New York, NY – April 15, 2014 – The Electronic Retailing Self-Regulation Program (ERSP) has recommended that Theradome, Inc., modify or discontinue certain advertising claims for Theradome, a product designed to treat hair loss through the use of a low-level laser. ERSP found the marketer could support certain claims.
ERSP is an investigative unit of the advertising industry’s system of self-regulation and is administered by the Council of Better Business Bureaus. The marketer’s advertising came to the attention of ERSP through an anonymous competitive challenge.
ERSP reviewed online advertising claims for Theradome, including:
- “The first and only FDA cleared clinical strength laser treatment that has proven triple action”
- “Proven to grow hair in 98 percent of users”
- “In our clinical studies ALL participants benefited from the Theradome™ and experienced one or more of the following: 1) Thicker and more manageable hair, 2) Reduced hair loss, and 3) New hair growth after three to four months. We know it works, that’s why we guarantee that you’ll see great results.”
- ”100% Proven. 100% Easy. 100% Safe.”
- “The world’s most powerful in-home solution to treat hair loss.”
As support for the performance and establishment claims at issue, the marketer submitted testing on low-level laser therapy (LLLT), the main technology behind Theradome. The marketer also provided ERSP with materials concerning its 510(k) premarket notification, which established its equivalence to a predicate device.
Following its review of the evidence in the case record, ERSP did not object to some general performance claims, but determined that the marketer did not provide adequate support for claims that Theradome will help consumers “… experience thicker and longer hair, a healthier scalp with reduced scalp itching and inflammation. Plus those with curly hair will see enhanced curl retention. After 52 treatments (20 minutes per treatment), the hairs on the top of the head and the vertex will start filling in.

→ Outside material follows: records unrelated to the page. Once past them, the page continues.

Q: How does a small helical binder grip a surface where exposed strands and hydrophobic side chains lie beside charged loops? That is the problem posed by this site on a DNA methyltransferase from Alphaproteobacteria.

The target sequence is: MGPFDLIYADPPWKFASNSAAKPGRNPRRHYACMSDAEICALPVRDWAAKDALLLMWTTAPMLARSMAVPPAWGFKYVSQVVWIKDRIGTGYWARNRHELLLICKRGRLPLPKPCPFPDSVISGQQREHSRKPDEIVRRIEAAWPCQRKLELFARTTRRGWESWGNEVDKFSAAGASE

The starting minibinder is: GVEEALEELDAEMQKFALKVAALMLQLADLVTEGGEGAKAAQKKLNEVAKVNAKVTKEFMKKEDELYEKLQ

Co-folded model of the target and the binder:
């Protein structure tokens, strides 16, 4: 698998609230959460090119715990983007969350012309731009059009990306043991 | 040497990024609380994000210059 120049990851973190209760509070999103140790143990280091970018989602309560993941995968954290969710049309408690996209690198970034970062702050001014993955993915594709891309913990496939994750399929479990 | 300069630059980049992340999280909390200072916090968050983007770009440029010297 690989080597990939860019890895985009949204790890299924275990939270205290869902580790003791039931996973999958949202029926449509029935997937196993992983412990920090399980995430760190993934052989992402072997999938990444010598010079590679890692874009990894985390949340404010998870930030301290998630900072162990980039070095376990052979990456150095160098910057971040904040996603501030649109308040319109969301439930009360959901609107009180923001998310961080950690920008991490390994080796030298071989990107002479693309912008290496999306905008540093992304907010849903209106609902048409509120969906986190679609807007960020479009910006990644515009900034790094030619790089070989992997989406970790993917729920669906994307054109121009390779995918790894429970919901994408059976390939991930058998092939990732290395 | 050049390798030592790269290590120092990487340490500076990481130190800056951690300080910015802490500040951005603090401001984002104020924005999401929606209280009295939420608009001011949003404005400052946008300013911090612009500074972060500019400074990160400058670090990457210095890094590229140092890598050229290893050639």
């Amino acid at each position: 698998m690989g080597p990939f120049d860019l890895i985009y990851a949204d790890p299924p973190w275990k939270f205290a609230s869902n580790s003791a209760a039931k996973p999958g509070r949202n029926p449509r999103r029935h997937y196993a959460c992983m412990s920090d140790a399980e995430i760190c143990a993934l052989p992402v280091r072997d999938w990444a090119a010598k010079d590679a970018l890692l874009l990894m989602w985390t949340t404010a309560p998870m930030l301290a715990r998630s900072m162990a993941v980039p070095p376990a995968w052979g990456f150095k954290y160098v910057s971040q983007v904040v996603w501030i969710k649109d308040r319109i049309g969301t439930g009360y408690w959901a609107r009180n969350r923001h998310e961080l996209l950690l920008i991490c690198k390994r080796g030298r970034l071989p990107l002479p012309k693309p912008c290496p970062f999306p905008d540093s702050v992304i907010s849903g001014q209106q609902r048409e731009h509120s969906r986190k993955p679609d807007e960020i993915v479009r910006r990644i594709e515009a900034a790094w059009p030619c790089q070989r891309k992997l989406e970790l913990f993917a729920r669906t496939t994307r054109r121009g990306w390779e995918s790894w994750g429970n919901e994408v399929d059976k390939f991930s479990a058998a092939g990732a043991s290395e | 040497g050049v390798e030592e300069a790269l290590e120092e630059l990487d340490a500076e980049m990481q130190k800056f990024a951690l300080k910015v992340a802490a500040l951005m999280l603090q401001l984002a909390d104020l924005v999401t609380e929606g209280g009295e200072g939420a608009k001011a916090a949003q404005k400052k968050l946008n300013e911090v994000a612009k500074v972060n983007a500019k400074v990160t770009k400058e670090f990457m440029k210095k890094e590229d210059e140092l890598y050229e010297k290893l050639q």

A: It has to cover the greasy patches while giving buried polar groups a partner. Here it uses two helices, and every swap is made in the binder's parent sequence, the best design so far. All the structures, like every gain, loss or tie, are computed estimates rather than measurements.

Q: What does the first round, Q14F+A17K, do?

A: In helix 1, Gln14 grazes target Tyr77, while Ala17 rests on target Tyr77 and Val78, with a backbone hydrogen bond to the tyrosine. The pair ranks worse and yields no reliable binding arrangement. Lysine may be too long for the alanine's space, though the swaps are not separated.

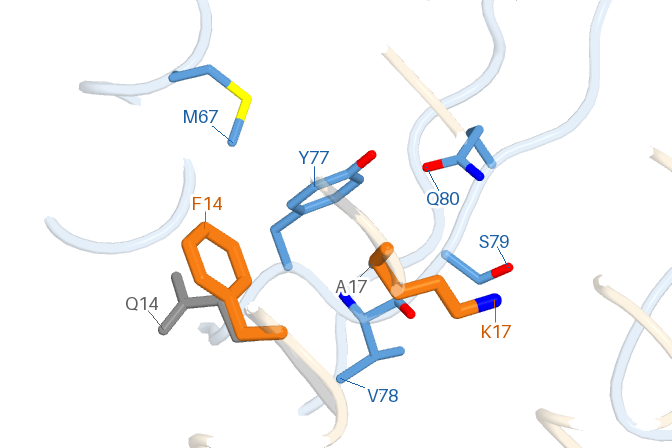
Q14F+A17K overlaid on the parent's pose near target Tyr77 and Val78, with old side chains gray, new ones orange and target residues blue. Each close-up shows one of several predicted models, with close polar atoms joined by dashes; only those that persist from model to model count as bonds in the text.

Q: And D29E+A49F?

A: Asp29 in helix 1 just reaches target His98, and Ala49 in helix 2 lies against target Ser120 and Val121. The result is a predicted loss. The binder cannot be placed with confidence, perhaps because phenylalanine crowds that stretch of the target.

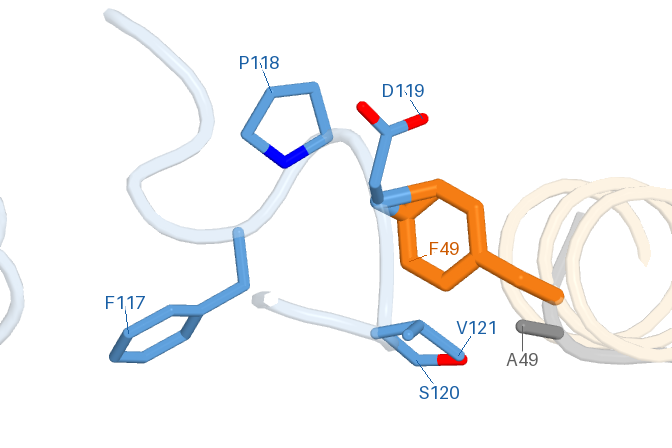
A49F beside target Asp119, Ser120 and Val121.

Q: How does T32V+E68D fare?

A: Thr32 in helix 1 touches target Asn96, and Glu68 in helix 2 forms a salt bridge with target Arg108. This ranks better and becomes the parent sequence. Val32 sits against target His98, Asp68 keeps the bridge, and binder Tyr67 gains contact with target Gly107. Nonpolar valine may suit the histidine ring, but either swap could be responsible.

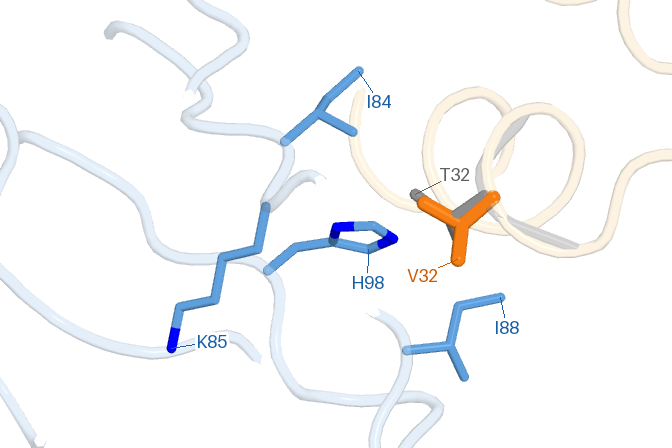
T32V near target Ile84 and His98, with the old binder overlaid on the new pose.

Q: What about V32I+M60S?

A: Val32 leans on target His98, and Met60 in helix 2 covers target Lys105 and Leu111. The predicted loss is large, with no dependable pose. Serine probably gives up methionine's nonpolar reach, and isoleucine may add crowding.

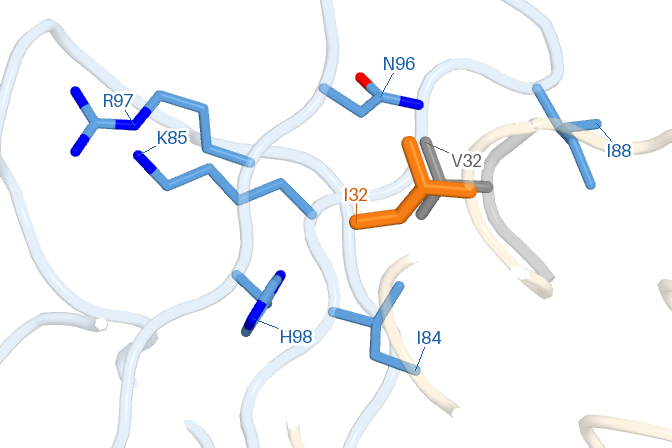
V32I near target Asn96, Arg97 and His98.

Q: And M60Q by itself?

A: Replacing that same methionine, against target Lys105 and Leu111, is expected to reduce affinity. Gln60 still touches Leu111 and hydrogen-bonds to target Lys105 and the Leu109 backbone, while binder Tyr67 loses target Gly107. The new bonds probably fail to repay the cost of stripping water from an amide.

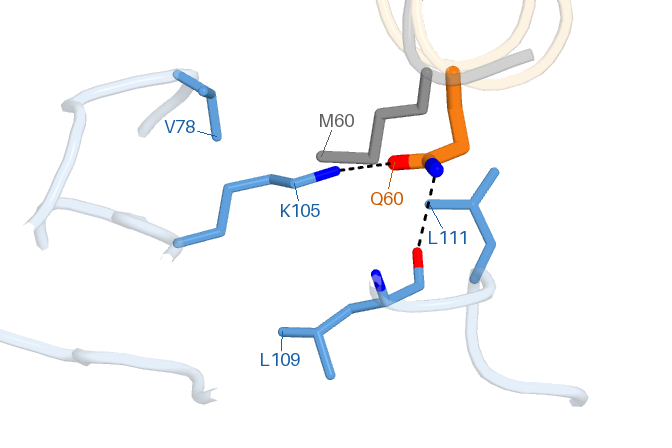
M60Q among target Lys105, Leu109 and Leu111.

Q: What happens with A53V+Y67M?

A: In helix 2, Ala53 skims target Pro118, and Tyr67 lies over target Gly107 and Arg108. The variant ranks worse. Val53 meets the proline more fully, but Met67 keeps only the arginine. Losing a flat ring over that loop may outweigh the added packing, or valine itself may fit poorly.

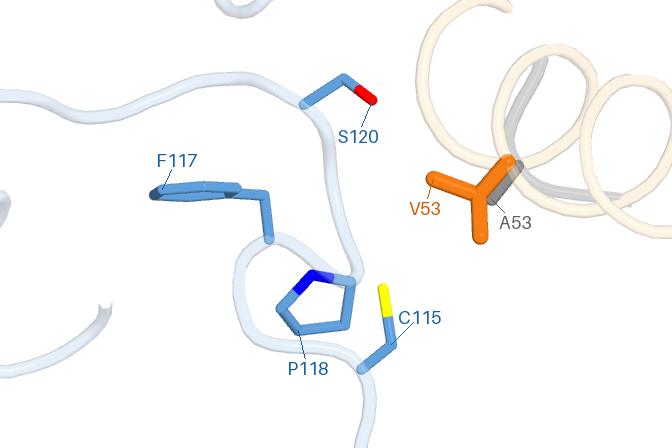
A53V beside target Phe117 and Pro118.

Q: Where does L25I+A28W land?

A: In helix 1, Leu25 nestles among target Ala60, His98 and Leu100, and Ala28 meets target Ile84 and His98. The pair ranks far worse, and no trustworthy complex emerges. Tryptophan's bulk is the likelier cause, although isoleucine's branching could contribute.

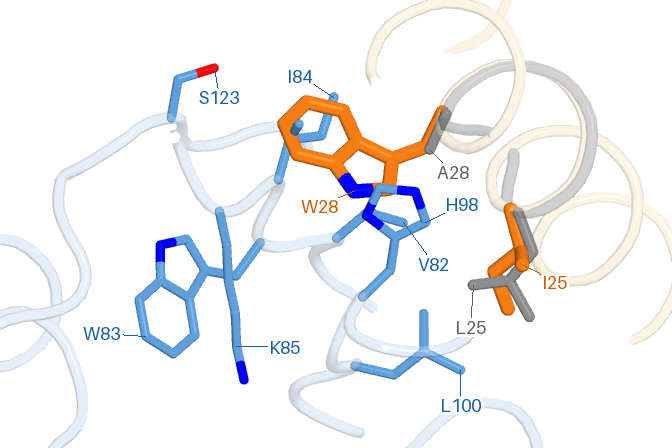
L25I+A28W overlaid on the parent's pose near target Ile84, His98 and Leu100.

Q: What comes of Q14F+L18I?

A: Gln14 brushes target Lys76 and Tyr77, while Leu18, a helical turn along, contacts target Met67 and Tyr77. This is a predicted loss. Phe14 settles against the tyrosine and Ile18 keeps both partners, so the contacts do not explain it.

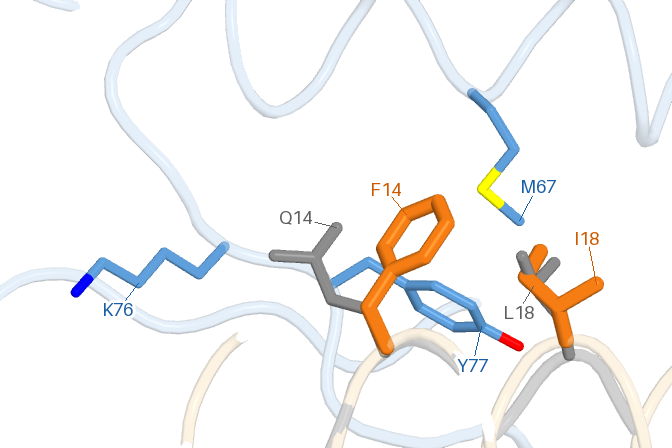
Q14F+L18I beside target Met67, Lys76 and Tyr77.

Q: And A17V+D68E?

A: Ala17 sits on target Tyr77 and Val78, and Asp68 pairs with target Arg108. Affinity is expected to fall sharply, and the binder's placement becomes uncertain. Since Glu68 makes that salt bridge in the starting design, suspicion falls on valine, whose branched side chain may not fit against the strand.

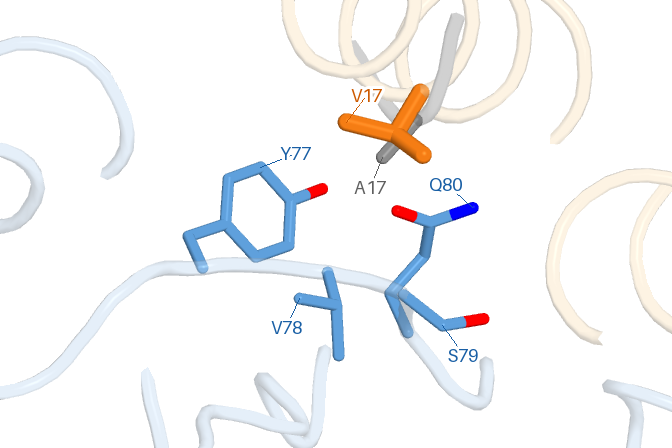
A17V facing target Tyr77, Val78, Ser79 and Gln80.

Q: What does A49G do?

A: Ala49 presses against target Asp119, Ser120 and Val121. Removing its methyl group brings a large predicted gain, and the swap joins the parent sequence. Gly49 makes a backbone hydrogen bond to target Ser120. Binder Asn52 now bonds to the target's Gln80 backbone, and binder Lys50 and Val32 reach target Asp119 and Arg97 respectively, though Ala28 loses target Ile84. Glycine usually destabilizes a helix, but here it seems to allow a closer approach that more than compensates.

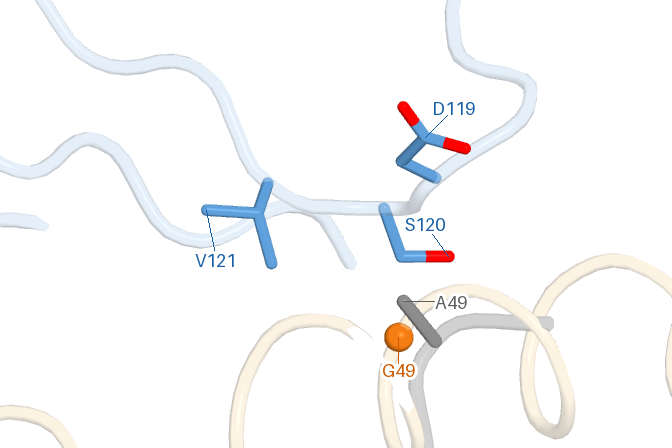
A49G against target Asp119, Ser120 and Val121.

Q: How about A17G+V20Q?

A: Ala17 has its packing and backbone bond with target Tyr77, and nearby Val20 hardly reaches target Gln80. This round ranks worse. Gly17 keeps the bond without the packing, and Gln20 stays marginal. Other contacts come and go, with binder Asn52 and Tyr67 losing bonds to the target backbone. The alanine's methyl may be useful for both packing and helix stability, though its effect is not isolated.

After 100 treatments (20 minutes per treatment), fuller and thicker hair will result with continued use.”
ERSP recommended that the marketer clearly and conspicuously disclose that Theradome is specifically intended for “females with female pattern hair loss on the Ludwig and Savin Hair Loss Scale I-II, Fitzpatrick Skin Types I to IV” as it is necessary information for consumers.
ERSP found insufficient evidence to demonstrate that the Food and Drug Administration (FDA) had “approved” the product “to increase the diameter of hair up to 200%” – a message that ERSP determined could by reasonably understood by consumers – and recommended the marketer discontinue this claim.
Further, ERSP found that studies presented by the advertiser did not meet general standards of competent and reliable evidence and found that the marketer did not support the comparative claims at issue.
The company, in its marketer’s statement, said, “We will continue to make appropriate modifications to advertising for Theradome LH80 PRO in accordance with ERSP’s recommendations … Theradome Inc. is committed to ensuring that its advertising is truthful, accurate, and substantiated. We value and support industry self-regulation and welcome the ERSP’s decision regarding advertising for the Theradome LH80 PRO medical device.”